Выявленные нами лишь в последнее время архивные материалы позволяют разбить пребывание В. Мовы в Харькове на два периода: до конца 1864 г. и после него.
Ворожев С. Хутор Соленый.
         Первый период связан с учебой на историко-филологическом факультете Харьковского университета. Документы раскрывают, каково было быть тогда студентом: «Четырнадцать рублей в месяц едва достаточно для того, чтобы иметь плохую квартиру со столом в отдаленной части города и отложить рубля два на чай и сахар, – жаловались кубанцы своему наказному атаману. – На платье же, белье этих денег не достаточно, и единственное наше средство, чтобы быть хоть как-нибудь одетым, это - тесниться по несколько человек в комнате и заниматься кондициями, которых и отыскать то трудно, так как людей, занимающихся ими, необыкновенно много. Таким образом, Ваше Превосходительство, единственно только, чтобы иметь физическую возможность жить в Харькове, мы должны жертвовать временем, теряемым на частные уроки и отказываться от незначительных удобств, необходимых для успешного занятия наукой.     
Казак на пикете.
       А между тем студентом Василь Мова был не очень прилежным. С 1860 по 1864 г. он одолел лишь два курса историко-филологического факультета, пока не был исключен за неуплату.

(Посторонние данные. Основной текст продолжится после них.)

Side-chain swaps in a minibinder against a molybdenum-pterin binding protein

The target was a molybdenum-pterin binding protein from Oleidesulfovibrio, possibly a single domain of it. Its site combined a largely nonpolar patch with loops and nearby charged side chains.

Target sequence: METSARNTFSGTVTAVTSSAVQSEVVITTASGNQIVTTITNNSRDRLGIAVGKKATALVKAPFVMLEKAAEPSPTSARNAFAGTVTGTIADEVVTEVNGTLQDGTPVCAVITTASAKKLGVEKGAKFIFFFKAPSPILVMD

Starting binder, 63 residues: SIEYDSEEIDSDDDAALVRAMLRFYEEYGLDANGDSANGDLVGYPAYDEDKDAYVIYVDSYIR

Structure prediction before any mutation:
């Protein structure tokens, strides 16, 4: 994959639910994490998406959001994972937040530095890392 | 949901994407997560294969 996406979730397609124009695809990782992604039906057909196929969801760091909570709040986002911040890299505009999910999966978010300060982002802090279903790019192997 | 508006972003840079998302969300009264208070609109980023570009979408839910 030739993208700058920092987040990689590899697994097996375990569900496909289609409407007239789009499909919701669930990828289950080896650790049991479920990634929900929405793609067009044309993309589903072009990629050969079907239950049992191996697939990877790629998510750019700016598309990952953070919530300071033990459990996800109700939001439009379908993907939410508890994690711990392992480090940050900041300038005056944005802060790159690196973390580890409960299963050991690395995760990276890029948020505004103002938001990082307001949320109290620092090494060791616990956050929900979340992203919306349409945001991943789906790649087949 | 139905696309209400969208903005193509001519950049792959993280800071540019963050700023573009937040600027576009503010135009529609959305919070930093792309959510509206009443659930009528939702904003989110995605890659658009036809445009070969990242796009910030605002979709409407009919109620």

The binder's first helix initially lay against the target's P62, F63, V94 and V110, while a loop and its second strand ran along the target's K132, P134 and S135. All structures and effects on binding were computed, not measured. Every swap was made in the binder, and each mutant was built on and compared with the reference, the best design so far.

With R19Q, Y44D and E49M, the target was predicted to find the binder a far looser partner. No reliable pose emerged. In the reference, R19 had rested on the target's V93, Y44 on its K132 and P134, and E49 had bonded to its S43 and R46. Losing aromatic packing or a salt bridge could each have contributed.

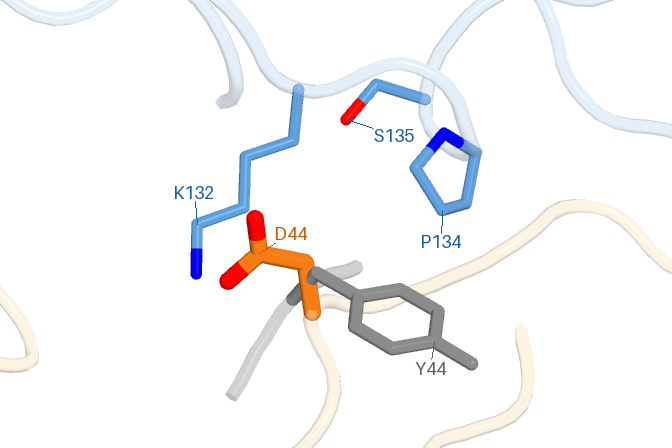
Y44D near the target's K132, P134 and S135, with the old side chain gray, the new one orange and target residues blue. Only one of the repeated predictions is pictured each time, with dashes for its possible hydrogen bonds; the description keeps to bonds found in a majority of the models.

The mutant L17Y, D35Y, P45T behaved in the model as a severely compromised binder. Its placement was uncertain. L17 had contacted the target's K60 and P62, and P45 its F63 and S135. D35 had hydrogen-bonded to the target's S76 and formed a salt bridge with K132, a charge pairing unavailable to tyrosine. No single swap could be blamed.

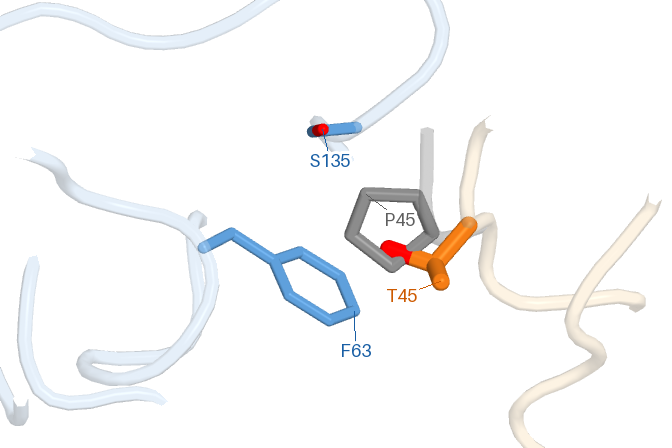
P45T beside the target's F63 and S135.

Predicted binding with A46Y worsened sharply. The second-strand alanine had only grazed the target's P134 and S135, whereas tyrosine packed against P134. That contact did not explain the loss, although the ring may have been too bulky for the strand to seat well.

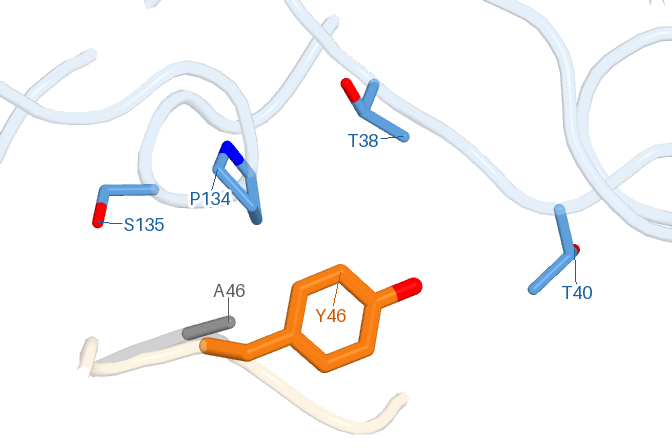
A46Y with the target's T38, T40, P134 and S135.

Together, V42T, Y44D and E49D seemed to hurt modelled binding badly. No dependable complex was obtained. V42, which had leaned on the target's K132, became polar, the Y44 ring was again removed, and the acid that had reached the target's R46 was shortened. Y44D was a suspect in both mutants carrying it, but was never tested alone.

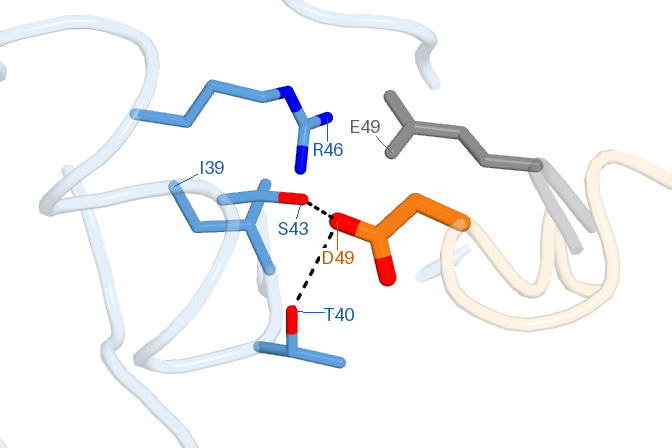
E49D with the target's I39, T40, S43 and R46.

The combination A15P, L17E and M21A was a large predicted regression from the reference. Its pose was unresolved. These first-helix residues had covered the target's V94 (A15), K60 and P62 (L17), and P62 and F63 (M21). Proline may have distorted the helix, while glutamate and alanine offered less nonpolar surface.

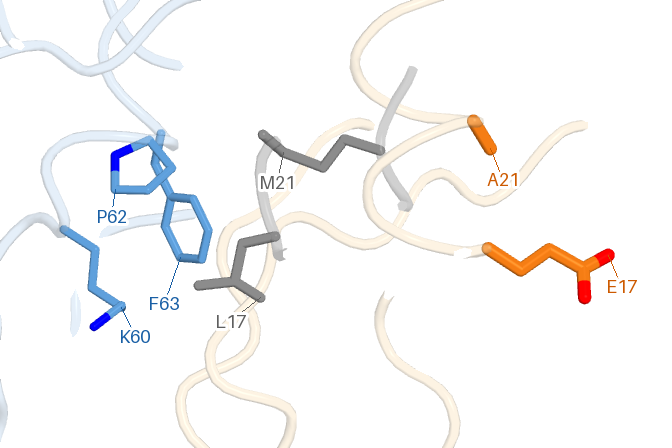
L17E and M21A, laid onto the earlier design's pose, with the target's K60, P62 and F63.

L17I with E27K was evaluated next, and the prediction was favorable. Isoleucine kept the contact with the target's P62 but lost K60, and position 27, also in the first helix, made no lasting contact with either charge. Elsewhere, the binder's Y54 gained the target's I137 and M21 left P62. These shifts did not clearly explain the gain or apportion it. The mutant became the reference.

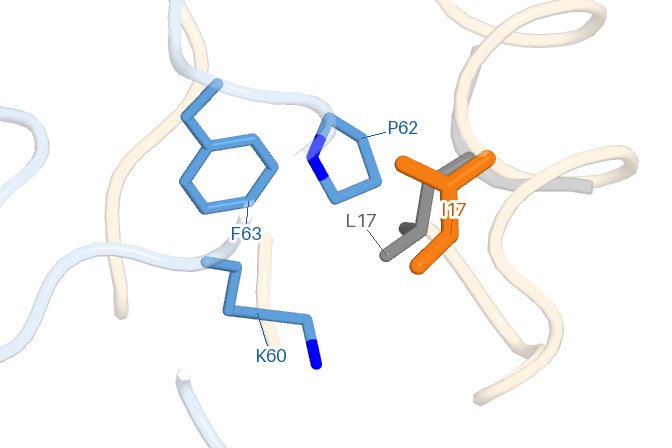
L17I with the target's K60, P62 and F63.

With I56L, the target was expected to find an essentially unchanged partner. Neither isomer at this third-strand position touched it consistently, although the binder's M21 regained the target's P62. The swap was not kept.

Очевидно, Войску надоело платить за студента, систематически не являвшегося на экзамены.        Далее на юридическом факультете он учился на правах «постороннего лица». Его имя появляется в официальных документах лишь по поводу окончания университета в 1868 г. А свою диссертацию для получения звания кандидата прав на тему «Народное представительство и политическая свобода в Западной Европе» поэт защитит лишь в 1869 г.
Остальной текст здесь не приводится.